* [Provided information]
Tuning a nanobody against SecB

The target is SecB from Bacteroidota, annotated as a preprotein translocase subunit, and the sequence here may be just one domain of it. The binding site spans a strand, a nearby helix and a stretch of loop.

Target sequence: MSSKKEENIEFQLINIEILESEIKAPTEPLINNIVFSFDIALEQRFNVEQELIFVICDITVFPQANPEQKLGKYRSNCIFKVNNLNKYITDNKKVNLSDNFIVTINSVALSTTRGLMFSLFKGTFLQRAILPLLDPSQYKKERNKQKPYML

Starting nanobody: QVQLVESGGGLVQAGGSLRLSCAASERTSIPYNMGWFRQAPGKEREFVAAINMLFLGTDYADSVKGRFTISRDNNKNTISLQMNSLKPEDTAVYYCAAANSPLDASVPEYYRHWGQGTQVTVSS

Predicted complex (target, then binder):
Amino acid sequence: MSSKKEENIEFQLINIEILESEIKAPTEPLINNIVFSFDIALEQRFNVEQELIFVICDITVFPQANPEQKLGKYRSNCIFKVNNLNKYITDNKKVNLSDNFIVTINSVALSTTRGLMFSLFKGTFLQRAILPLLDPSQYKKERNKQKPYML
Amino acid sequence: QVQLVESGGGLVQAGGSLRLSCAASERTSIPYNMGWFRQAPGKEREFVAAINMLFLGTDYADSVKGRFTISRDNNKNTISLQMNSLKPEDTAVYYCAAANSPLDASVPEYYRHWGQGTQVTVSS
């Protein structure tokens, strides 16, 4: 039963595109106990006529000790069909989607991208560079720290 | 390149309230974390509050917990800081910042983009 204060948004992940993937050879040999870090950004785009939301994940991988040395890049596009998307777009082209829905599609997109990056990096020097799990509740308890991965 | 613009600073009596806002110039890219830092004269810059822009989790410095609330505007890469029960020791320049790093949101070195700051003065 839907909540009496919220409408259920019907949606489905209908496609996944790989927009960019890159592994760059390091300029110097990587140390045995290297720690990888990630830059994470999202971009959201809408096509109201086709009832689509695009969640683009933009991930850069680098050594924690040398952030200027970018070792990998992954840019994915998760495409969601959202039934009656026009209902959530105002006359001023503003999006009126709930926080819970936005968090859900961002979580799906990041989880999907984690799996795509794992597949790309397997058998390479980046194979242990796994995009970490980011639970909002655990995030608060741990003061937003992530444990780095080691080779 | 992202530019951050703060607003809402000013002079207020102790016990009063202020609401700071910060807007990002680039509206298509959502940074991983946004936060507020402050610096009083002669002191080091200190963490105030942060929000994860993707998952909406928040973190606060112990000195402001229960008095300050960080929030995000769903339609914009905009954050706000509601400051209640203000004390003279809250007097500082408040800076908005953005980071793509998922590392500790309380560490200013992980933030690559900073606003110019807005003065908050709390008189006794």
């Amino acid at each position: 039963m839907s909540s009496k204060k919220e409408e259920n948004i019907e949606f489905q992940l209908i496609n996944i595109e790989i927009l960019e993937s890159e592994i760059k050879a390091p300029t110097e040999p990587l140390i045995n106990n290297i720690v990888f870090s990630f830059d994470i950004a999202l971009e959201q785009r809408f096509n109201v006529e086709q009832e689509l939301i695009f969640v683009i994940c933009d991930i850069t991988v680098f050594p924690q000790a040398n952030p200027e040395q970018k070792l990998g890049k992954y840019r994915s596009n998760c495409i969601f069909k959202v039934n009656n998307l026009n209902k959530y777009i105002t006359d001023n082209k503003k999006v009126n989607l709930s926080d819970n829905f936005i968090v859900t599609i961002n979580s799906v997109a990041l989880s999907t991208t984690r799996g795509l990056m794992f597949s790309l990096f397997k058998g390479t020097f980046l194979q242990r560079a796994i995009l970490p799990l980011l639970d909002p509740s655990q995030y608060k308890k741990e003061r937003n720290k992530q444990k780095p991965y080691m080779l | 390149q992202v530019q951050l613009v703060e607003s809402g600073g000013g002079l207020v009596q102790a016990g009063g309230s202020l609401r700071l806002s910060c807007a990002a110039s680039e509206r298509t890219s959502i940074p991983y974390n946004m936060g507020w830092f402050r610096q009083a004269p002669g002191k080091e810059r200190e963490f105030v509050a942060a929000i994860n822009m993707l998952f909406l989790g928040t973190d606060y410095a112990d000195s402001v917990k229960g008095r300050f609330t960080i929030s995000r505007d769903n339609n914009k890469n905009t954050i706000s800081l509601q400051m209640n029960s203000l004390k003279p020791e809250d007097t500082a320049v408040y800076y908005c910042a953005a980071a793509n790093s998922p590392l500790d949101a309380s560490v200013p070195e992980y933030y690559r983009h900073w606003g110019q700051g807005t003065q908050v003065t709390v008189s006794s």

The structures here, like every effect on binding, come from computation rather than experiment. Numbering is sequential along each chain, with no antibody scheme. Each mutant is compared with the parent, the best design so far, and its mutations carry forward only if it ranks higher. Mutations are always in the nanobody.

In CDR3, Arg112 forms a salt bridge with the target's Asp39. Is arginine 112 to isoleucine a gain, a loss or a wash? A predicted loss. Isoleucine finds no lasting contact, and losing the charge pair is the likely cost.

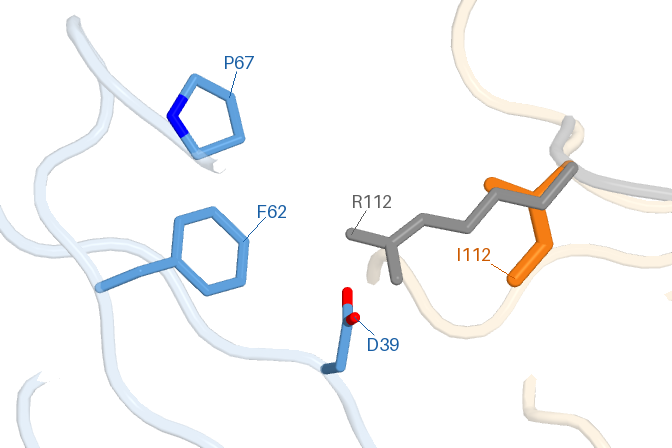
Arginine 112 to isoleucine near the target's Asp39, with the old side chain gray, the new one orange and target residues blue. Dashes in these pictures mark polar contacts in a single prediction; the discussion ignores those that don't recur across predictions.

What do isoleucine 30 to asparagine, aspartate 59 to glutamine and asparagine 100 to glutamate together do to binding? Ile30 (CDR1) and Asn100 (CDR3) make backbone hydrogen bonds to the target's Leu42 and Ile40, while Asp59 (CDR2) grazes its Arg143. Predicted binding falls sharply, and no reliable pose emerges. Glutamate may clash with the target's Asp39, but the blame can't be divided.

* [Exercise goal] Reproduce the material above exactly but drop all images.

* [Response to this task]
Tuning a nanobody against SecB

The target is SecB from Bacteroidota, annotated as a preprotein translocase subunit, and the sequence here may be just one domain of it. The binding site spans a strand, a nearby helix and a stretch of loop.

Target sequence: MSSKKEENIEFQLINIEILESEIKAPTEPLINNIVFSFDIALEQRFNVEQELIFVICDITVFPQANPEQKLGKYRSNCIFKVNNLNKYITDNKKVNLSDNFIVTINSVALSTTRGLMFSLFKGTFLQRAILPLLDPSQYKKERNKQKPYML

Starting nanobody: QVQLVESGGGLVQAGGSLRLSCAASERTSIPYNMGWFRQAPGKEREFVAAINMLFLGTDYADSVKGRFTISRDNNKNTISLQMNSLKPEDTAVYYCAAANSPLDASVPEYYRHWGQGTQVTVSS

Predicted complex (target, then binder):
Amino acid sequence: MSSKKEENIEFQLINIEILESEIKAPTEPLINNIVFSFDIALEQRFNVEQELIFVICDITVFPQANPEQKLGKYRSNCIFKVNNLNKYITDNKKVNLSDNFIVTINSVALSTTRGLMFSLFKGTFLQRAILPLLDPSQYKKERNKQKPYML
Amino acid sequence: QVQLVESGGGLVQAGGSLRLSCAASERTSIPYNMGWFRQAPGKEREFVAAINMLFLGTDYADSVKGRFTISRDNNKNTISLQMNSLKPEDTAVYYCAAANSPLDASVPEYYRHWGQGTQVTVSS
């Protein structure tokens, strides 16, 4: 039963595109106990006529000790069909989607991208560079720290 | 390149309230974390509050917990800081910042983009 204060948004992940993937050879040999870090950004785009939301994940991988040395890049596009998307777009082209829905599609997109990056990096020097799990509740308890991965 | 613009600073009596806002110039890219830092004269810059822009989790410095609330505007890469029960020791320049790093949101070195700051003065 839907909540009496919220409408259920019907949606489905209908496609996944790989927009960019890159592994760059390091300029110097990587140390045995290297720690990888990630830059994470999202971009959201809408096509109201086709009832689509695009969640683009933009991930850069680098050594924690040398952030200027970018070792990998992954840019994915998760495409969601959202039934009656026009209902959530105002006359001023503003999006009126709930926080819970936005968090859900961002979580799906990041989880999907984690799996795509794992597949790309397997058998390479980046194979242990796994995009970490980011639970909002655990995030608060741990003061937003992530444990780095080691080779 | 992202530019951050703060607003809402000013002079207020102790016990009063202020609401700071910060807007990002680039509206298509959502940074991983946004936060507020402050610096009083002669002191080091200190963490105030942060929000994860993707998952909406928040973190606060112990000195402001229960008095300050960080929030995000769903339609914009905009954050706000509601400051209640203000004390003279809250007097500082408040800076908005953005980071793509998922590392500790309380560490200013992980933030690559900073606003110019807005003065908050709390008189006794």
């Amino acid at each position: 039963m839907s909540s009496k204060k919220e409408e259920n948004i019907e949606f489905q992940l209908i496609n996944i595109e790989i927009l960019e993937s890159e592994i760059k050879a390091p300029t110097e040999p990587l140390i045995n106990n290297i720690v990888f870090s990630f830059d994470i950004a999202l971009e959201q785009r809408f096509n109201v006529e086709q009832e689509l939301i695009f969640v683009i994940c933009d991930i850069t991988v680098f050594p924690q000790a040398n952030p200027e040395q970018k070792l990998g890049k992954y840019r994915s596009n998760c495409i969601f069909k959202v039934n009656n998307l026009n209902k959530y777009i105002t006359d001023n082209k503003k999006v009126n989607l709930s926080d819970n829905f936005i968090v859900t599609i961002n979580s799906v997109a990041l989880s999907t991208t984690r799996g795509l990056m794992f597949s790309l990096f397997k058998g390479t020097f980046l194979q242990r560079a796994i995009l970490p799990l980011l639970d909002p509740s655990q995030y608060k308890k741990e003061r937003n720290k992530q444990k780095p991965y080691m080779l | 390149q992202v530019q951050l613009v703060e607003s809402g600073g000013g002079l207020v009596q102790a016990g009063g309230s202020l609401r700071l806002s910060c807007a990002a110039s680039e509206r298509t890219s959502i940074p991983y974390n946004m936060g507020w830092f402050r610096q009083a004269p002669g002191k080091e810059r200190e963490f105030v509050a942060a929000i994860n822009m993707l998952f909406l989790g928040t973190d606060y410095a112990d000195s402001v917990k229960g008095r300050f609330t960080i929030s995000r505007d769903n339609n914009k890469n905009t954050i706000s800081l509601q400051m209640n029960s203000l004390k003279p020791e809250d007097t500082a320049v408040y800076y908005c910042a953005a980071a793509n790093s998922p590392l500790d949101a309380s560490v200013p070195e992980y933030y690559r983009h900073w606003g110019q700051g807005t003065q908050v003065t709390v008189s006794s």

The structures here, like every effect on binding, come from computation rather than experiment. Numbering is sequential along each chain, with no antibody scheme. Each mutant is compared with the parent, the best design so far, and its mutations carry forward only if it ranks higher. Mutations are always in the nanobody.

In CDR3, Arg112 forms a salt bridge with the target's Asp39. Is arginine 112 to isoleucine a gain, a loss or a wash? A predicted loss. Isoleucine finds no lasting contact, and losing the charge pair is the likely cost.

Arginine 112 to isoleucine near the target's Asp39, with the old side chain gray, the new one orange and target residues blue. Dashes in these pictures mark polar contacts in a single prediction; the discussion ignores those that don't recur across predictions.

What do isoleucine 30 to asparagine, aspartate 59 to glutamine and asparagine 100 to glutamate together do to binding? Ile30 (CDR1) and Asn100 (CDR3) make backbone hydrogen bonds to the target's Leu42 and Ile40, while Asp59 (CDR2) grazes its Arg143. Predicted binding falls sharply, and no reliable pose emerges. Glutamate may clash with the target's Asp39, but the blame can't be divided.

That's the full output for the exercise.